Investors are reacting to diminished demand from China and an end to the cheap-money era provided by the Federal Reserve. A Bloomberg index of commodity futures has fallen 50 percent since a 2011 high, and eight of the 10 worst performers in the Standard & Poor’s 500 Index this year are commodities-related businesses.
Now it all seems to be coming apart at once. Alcoa Inc., the biggest U.S. aluminum producer, said it would break itself into two companies amid a glut stemming from booming production. Royal Dutch Shell Plc announced it would abandon its drilling campaign in U.S. Arctic waters after spending $7 billion. And the carnage culminated Monday with Glencore Plc, the commodities powerhouse that came to symbolize the era with its initial public offering in 2011 and bold acquisition of a rival in 2013, falling by as much as 31 percent in London trading.

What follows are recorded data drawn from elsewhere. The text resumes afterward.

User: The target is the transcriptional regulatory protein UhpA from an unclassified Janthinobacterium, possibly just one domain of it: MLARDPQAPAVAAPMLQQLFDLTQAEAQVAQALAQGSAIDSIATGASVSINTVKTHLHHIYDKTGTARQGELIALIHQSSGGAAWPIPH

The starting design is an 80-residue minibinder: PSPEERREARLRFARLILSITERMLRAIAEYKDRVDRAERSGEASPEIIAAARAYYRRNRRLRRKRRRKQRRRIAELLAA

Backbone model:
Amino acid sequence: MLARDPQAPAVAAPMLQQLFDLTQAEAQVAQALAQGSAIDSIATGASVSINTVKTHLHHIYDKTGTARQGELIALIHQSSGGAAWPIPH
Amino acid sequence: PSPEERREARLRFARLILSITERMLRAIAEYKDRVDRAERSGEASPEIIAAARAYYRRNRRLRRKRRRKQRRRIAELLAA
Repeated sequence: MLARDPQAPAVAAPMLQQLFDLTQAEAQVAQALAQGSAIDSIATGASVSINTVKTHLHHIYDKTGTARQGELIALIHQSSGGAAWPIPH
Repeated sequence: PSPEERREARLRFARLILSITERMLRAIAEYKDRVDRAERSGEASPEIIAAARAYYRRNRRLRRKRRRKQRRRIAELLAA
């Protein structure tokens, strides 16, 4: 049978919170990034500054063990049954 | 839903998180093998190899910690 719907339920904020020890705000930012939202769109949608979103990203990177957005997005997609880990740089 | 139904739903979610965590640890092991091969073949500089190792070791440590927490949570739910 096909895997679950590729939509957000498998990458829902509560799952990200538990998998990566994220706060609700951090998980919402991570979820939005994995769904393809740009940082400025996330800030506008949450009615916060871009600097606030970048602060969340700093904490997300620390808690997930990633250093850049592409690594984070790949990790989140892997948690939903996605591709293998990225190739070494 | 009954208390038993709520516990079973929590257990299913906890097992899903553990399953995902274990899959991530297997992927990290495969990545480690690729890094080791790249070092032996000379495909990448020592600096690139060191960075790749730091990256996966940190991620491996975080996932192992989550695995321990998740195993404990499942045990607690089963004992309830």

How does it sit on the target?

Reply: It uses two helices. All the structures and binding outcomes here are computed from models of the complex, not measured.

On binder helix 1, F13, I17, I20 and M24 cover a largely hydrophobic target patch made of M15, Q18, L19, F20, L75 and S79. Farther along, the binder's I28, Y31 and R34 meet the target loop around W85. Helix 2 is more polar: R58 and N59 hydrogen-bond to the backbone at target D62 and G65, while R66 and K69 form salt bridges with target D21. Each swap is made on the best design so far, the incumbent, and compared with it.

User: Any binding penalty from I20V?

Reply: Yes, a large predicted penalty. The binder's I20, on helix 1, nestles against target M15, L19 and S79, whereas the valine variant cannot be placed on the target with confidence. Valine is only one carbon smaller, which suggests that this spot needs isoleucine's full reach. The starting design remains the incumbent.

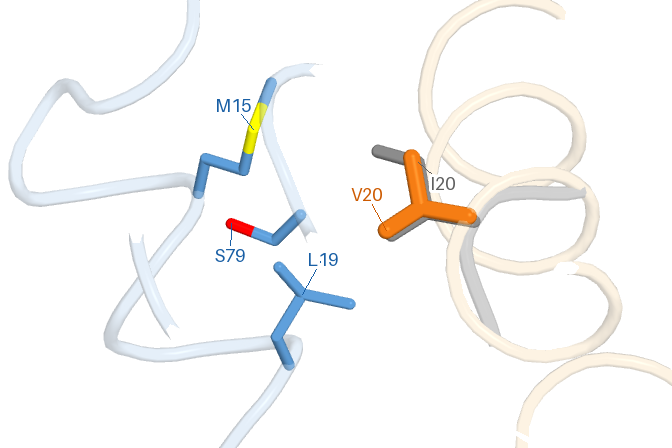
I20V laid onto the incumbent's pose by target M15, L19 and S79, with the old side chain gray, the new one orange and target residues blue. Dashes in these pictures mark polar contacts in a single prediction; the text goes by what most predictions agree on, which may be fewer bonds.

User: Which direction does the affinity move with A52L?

Peak prices in gold and silver are four years old, oil’s plummet since June 2014 has been pushed along by OPEC’s November decision to keep pumping despite excess supply and U.S. natural gas prices have fallen to less than a fourth of their 2008 value.
It’s about to get worse, according to analysts John LaForge and Warren Pies of Venice, Florida-based Ned Davis Research Group. Commodities may be in the fourth year of a 20-year “bear super-cycle,” according to an Aug. 14 research note. The analysts looked at commodity busts dating to the 18th century and found them driven by factors such as market momentum rather than fundamentals, LaForge said Monday in an interview.
The good news: most of the damage is done in the first six years, LaForge said.